===== Recorded data =====
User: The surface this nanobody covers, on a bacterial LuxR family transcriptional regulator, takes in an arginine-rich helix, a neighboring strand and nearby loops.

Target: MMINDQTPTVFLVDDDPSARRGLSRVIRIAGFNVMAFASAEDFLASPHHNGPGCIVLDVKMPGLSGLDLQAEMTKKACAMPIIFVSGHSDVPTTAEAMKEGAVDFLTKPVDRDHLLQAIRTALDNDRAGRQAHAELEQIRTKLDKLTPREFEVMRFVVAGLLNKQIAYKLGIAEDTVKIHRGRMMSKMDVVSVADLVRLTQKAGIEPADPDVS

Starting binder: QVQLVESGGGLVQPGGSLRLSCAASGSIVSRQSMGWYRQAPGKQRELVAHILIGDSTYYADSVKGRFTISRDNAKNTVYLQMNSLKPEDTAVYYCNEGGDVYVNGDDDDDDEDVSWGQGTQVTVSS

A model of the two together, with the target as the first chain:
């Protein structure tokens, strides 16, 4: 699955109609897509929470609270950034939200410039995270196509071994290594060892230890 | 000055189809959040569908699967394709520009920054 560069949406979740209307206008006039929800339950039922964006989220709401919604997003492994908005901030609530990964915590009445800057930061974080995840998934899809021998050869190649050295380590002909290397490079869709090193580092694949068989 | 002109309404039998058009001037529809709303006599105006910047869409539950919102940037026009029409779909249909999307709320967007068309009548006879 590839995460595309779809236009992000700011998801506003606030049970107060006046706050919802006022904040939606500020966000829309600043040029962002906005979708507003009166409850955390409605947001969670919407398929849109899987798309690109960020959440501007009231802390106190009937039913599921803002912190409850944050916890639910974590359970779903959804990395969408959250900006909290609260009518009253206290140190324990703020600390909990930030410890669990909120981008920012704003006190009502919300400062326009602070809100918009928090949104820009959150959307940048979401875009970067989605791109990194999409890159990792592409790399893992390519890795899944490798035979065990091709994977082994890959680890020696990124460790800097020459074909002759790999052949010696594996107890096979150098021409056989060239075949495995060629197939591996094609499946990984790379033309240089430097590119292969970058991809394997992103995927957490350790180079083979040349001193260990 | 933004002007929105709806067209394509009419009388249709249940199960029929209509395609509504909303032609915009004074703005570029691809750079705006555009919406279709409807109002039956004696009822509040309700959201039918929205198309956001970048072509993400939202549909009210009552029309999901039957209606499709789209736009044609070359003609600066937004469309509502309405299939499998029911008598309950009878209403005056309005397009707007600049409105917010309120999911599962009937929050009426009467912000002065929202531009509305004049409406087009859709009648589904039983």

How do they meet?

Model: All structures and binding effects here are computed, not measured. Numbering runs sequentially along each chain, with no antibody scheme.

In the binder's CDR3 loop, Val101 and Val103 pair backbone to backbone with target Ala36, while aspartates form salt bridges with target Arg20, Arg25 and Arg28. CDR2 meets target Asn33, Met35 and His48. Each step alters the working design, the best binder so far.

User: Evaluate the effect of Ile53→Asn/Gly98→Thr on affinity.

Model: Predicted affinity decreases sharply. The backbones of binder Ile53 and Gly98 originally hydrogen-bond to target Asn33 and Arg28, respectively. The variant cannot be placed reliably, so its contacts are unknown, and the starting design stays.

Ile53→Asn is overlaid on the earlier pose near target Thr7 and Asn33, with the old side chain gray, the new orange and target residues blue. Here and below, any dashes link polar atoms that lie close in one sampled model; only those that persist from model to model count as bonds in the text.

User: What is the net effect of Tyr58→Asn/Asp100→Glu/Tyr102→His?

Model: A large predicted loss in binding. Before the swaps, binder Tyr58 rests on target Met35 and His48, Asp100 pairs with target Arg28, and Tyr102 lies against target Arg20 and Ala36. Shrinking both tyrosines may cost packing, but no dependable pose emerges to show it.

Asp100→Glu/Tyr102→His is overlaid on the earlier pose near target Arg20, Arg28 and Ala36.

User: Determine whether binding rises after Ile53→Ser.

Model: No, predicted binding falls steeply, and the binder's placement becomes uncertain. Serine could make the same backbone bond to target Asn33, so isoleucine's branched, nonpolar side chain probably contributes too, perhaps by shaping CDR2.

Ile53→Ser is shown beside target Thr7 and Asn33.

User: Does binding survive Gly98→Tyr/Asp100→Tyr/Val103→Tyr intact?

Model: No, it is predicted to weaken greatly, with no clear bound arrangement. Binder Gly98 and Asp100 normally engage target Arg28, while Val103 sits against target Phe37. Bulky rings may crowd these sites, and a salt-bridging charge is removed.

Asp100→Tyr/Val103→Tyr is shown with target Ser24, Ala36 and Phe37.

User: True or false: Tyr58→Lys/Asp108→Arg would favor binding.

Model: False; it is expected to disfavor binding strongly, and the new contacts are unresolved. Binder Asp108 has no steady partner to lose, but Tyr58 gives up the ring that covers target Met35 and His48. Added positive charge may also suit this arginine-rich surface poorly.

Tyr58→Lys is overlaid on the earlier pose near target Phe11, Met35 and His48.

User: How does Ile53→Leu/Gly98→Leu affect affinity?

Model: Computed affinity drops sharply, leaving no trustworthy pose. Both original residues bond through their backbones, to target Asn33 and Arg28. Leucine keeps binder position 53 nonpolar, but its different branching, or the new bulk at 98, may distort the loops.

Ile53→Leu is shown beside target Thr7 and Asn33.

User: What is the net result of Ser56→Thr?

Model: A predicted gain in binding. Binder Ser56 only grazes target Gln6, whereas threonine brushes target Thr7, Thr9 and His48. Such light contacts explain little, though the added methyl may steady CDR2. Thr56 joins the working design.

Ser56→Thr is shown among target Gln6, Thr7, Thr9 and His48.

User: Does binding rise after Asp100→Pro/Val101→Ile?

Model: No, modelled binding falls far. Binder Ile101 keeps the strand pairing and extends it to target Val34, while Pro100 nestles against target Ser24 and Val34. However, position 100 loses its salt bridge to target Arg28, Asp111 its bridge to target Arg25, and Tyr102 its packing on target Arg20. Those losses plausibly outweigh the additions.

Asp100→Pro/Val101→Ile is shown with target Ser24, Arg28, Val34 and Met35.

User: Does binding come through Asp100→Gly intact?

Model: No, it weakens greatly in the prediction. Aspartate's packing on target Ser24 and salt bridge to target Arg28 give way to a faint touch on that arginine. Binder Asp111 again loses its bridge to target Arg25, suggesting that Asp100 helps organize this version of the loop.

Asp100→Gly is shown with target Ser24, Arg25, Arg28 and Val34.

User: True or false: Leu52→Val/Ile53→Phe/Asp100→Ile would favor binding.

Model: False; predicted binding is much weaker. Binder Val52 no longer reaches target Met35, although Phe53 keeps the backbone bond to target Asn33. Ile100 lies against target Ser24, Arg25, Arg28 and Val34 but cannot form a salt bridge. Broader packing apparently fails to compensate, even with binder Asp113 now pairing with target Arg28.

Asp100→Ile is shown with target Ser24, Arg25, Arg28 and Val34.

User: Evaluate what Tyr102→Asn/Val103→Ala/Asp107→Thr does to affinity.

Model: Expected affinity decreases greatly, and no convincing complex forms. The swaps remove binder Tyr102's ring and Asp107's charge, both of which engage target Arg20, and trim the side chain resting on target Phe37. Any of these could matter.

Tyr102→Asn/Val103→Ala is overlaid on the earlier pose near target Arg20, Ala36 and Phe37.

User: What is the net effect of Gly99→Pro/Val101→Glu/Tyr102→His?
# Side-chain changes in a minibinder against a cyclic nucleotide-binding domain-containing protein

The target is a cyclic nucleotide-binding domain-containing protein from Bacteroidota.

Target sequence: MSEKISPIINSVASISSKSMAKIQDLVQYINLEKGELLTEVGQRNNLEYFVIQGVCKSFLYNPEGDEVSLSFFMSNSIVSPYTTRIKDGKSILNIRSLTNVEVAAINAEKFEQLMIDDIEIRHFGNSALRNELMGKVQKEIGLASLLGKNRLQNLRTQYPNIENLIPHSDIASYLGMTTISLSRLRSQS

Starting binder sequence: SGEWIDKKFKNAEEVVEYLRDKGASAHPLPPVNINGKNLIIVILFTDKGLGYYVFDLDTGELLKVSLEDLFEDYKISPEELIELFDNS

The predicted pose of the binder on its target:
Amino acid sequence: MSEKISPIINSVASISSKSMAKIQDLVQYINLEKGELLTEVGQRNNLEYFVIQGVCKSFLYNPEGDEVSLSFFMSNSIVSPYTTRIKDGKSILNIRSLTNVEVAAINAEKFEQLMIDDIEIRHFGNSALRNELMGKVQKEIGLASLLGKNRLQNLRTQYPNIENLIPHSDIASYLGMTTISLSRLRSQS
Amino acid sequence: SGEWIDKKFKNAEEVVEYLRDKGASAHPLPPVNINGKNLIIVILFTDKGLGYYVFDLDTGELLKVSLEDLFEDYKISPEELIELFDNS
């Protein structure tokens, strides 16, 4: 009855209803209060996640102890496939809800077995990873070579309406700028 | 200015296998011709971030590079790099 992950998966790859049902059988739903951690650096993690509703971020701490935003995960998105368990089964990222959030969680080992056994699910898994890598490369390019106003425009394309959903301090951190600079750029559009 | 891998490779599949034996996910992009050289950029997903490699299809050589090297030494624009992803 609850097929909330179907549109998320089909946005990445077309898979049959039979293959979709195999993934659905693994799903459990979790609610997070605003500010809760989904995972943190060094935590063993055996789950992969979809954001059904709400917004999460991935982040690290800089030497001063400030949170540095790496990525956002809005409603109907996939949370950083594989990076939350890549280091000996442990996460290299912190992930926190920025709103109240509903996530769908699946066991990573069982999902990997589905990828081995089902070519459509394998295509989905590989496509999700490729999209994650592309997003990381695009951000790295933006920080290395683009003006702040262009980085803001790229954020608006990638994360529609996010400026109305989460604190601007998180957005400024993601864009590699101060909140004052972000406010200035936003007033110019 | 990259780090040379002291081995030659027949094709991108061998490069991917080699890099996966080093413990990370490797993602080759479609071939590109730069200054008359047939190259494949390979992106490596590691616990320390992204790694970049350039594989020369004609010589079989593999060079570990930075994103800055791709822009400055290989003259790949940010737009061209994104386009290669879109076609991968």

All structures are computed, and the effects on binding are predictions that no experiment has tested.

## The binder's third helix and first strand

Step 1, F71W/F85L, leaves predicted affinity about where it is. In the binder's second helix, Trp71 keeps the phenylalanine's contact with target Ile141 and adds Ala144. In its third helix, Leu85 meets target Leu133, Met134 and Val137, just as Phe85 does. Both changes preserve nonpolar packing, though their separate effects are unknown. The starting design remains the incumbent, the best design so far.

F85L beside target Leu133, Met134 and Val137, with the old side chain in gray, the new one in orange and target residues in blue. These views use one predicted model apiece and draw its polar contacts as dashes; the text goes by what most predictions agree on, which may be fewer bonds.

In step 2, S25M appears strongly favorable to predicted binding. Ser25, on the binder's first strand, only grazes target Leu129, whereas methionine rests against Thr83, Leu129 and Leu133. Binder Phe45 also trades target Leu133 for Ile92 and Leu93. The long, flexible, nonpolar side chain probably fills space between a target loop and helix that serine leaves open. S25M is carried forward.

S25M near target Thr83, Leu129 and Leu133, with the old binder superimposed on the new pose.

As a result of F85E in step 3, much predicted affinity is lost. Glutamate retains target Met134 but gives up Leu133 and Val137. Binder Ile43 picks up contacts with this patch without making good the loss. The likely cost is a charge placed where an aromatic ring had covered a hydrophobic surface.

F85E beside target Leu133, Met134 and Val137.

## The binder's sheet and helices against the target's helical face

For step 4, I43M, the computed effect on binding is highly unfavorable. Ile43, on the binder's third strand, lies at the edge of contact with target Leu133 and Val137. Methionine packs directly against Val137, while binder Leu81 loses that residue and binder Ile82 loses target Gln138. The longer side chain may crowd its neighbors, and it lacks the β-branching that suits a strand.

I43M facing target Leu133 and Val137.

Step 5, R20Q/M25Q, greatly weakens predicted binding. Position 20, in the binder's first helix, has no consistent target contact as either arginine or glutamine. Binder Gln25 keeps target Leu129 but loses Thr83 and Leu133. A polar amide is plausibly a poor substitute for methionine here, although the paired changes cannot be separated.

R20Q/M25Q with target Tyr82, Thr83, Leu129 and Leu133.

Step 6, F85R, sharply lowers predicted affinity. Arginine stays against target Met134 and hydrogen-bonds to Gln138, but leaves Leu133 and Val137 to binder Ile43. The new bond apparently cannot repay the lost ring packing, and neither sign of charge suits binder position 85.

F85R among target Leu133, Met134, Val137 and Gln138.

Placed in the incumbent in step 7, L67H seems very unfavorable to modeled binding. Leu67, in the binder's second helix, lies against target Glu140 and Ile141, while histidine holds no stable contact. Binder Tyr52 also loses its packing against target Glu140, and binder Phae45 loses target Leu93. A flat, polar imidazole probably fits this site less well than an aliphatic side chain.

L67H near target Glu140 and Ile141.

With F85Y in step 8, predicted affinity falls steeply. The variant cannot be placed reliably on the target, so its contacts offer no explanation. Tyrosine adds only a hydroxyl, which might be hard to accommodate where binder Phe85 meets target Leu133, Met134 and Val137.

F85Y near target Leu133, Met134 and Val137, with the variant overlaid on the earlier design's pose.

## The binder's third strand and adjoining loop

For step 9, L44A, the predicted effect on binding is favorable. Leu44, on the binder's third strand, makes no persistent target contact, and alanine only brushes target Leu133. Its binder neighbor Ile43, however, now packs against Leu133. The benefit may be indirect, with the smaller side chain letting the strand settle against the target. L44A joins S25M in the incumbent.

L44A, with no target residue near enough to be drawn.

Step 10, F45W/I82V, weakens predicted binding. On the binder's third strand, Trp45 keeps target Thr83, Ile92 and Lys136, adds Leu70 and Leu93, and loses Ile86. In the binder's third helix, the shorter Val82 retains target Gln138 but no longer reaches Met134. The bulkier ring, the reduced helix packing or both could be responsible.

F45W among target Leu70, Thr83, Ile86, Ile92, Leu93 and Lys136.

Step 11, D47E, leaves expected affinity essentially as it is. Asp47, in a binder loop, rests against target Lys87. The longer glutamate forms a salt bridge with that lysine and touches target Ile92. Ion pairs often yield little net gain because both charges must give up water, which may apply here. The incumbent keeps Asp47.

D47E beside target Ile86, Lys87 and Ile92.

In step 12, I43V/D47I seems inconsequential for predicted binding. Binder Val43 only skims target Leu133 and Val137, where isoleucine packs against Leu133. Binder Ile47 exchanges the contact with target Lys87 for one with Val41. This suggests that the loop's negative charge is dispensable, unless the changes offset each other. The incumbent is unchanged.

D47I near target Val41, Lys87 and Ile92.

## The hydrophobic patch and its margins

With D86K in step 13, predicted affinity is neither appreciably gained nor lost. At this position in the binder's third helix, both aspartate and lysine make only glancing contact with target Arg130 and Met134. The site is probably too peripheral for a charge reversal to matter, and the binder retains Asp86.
=====
**Requirement:**
For each line above that contains the word "structures", copy that line.

**Solution to the problem:**
Model: All structures and binding effects here are computed, not measured. Numbering runs sequentially along each chain, with no antibody scheme.
All structures are computed, and the effects on binding are predictions that no experiment has tested.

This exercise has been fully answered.